El académico de número realiza un homenaje al escritor Julio Cortazar en su columna de El Mercurio.
“Una vez el azar se llamó Jorge Cáceres”, dijo Gonzalo Rojas sobre el bailarín y poeta surrealista chileno, del grupo Mandrágora. El verso me sirve para decir lo mismo pero de otro escritor, un gran narrador argentino: “una vez el azar se llamó Julio Cortázar”. Me doy cuenta —mientras escribo esto— que la palabra “azar” está en el apellido mismo de Cortázar, como si ese hubiera sido su sino y destino. No puedo dejar de recordarlo a pocos días de su cumpleaños, un 26 de agosto de 1914. Debemos —donde podamos y cuando podamos— recordar y compartir con otros a los escritores que nos cambiaron la vida o que, por lo menos, nos abrieron la puerta a “otra” vida.

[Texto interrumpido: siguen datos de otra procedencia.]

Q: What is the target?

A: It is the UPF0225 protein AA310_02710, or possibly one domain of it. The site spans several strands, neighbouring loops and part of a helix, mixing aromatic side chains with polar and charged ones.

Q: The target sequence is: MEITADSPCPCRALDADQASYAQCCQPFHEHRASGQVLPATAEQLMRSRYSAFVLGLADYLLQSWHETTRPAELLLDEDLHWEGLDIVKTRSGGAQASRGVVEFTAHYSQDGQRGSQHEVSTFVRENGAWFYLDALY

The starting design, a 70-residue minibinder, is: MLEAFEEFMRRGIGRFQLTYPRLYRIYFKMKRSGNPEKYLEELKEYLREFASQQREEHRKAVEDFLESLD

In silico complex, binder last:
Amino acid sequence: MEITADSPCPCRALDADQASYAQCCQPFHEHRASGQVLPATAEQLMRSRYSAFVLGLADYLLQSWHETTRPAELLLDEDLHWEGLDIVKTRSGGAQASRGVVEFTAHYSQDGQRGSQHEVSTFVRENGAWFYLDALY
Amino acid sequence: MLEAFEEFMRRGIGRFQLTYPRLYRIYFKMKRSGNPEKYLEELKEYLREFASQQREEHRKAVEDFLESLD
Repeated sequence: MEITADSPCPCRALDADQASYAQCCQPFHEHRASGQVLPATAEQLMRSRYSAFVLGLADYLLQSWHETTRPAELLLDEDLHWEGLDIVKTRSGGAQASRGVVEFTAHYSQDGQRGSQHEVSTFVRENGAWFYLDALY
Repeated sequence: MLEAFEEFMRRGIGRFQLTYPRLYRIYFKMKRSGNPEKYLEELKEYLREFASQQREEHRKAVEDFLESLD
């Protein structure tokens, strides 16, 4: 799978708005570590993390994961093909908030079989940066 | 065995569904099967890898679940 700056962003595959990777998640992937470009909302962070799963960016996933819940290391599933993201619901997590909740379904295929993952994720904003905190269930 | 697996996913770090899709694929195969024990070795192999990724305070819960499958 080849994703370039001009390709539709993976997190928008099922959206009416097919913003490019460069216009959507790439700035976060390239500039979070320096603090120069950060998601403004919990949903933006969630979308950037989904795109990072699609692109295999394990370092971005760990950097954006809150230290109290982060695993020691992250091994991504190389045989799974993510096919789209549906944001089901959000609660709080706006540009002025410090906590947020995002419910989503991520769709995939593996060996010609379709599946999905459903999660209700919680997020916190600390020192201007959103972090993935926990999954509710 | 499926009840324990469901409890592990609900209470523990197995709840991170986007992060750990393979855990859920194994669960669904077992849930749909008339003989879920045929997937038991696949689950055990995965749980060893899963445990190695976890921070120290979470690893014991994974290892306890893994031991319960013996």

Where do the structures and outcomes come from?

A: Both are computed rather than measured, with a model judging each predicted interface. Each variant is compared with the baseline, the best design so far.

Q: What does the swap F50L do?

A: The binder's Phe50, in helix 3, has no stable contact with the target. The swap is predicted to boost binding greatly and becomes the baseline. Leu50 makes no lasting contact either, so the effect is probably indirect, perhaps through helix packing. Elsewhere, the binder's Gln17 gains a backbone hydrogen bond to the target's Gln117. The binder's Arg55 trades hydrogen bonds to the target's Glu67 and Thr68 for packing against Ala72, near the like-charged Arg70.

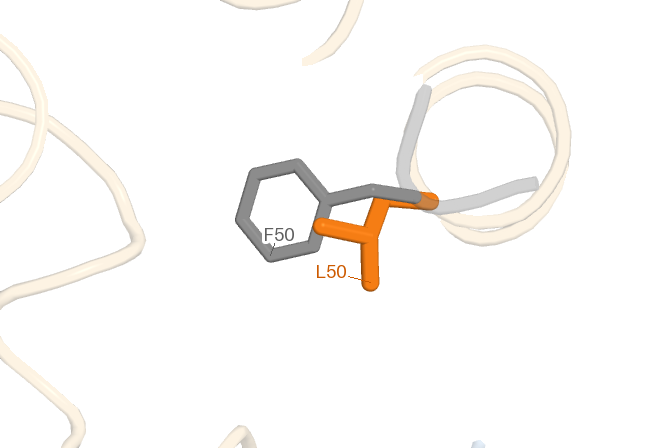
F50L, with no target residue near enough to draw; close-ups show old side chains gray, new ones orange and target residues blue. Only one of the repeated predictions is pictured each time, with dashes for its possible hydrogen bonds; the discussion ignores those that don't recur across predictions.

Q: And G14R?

“La verdadera vida está en otra parte”, dijo alguna vez el joven Rimbaud, y a veces pensamos que la verdadera vida está fuera o más allá de esta, nuestra rugosa y ríspida vida cotidiana, e inventamos formas más o menos sofisticadas de fugarnos de esta. Algunos, para hacer esos viajes, prefieren el alcohol o las drogas (con las que podemos terminar en el fondo más oscuro de la misma realidad); otros prefieren la imaginación como llave para abrir la deseada puerta. Alguien dijo que la lectura de los cuentos de Cortázar produce una adicción tan intensa como la de los estupefacientes. Cortázar nos enseñó que a esa “verdadera vida” —que él también anhelaba— podíamos acceder por puertas o pasos que están en la cotidianeidad misma, y que esos umbrales son más porosos de lo que solemos creer. Basta leer esos magníficos e inquietantes cuentos “El axolotl”, o “La noche boca arriba”, o “Continuidad de los parques”, para darnos cuenta de que lo fantástico está a la vuelta de la esquina.